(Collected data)
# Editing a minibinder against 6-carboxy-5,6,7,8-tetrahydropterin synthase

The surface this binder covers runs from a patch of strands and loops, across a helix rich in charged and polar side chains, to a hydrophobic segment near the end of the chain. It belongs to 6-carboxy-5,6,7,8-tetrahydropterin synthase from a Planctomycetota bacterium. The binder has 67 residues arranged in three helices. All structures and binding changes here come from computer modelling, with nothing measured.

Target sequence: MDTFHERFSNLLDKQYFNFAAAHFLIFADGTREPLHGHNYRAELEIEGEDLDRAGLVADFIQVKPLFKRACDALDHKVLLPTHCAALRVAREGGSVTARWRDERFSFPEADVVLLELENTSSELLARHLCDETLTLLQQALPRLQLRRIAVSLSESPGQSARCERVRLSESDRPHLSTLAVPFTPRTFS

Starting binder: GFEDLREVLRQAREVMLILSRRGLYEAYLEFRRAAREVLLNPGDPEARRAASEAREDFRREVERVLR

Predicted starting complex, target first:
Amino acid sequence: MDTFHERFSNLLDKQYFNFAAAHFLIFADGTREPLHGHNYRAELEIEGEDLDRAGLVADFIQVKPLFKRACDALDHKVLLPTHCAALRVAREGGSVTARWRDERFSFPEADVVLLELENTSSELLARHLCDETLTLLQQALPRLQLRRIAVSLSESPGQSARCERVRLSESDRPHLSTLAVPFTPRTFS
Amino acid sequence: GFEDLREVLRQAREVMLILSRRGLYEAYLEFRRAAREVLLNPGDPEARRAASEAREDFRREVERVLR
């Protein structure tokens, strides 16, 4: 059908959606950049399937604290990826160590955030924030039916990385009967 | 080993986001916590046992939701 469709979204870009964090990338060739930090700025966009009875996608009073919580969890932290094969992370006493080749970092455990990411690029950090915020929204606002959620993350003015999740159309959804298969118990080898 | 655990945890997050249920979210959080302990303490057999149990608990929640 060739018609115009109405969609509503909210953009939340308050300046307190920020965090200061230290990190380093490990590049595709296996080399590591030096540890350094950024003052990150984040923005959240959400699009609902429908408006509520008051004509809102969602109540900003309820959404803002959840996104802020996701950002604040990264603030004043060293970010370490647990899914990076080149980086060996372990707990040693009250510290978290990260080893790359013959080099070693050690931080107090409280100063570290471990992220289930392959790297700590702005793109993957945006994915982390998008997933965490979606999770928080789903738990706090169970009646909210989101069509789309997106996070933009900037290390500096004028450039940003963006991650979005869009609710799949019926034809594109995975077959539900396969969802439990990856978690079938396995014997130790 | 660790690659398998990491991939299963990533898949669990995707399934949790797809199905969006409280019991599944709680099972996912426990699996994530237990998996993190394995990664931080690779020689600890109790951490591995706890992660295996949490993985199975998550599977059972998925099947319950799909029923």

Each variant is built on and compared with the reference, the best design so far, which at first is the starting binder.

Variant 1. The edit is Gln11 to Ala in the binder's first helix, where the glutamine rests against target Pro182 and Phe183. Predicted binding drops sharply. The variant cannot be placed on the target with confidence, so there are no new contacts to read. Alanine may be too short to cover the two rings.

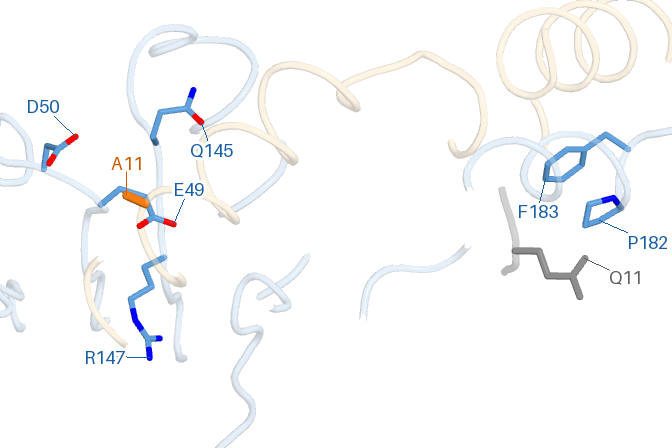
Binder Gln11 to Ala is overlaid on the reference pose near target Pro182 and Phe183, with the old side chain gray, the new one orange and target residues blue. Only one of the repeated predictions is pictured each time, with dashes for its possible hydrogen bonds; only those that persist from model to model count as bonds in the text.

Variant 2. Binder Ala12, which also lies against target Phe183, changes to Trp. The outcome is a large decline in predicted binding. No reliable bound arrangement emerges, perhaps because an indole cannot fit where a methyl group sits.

=== Prompt ===
Print exactly the lines from the one containing "Variant 1. The" through the last line of the records, both included, and leave out the pictures.

=== Answer box ===
Variant 1. The edit is Gln11 to Ala in the binder's first helix, where the glutamine rests against target Pro182 and Phe183. Predicted binding drops sharply. The variant cannot be placed on the target with confidence, so there are no new contacts to read. Alanine may be too short to cover the two rings.

Binder Gln11 to Ala is overlaid on the reference pose near target Pro182 and Phe183, with the old side chain gray, the new one orange and target residues blue. Only one of the repeated predictions is pictured each time, with dashes for its possible hydrogen bonds; only those that persist from model to model count as bonds in the text.

Variant 2. Binder Ala12, which also lies against target Phe183, changes to Trp. The outcome is a large decline in predicted binding. No reliable bound arrangement emerges, perhaps because an indole cannot fit where a methyl group sits.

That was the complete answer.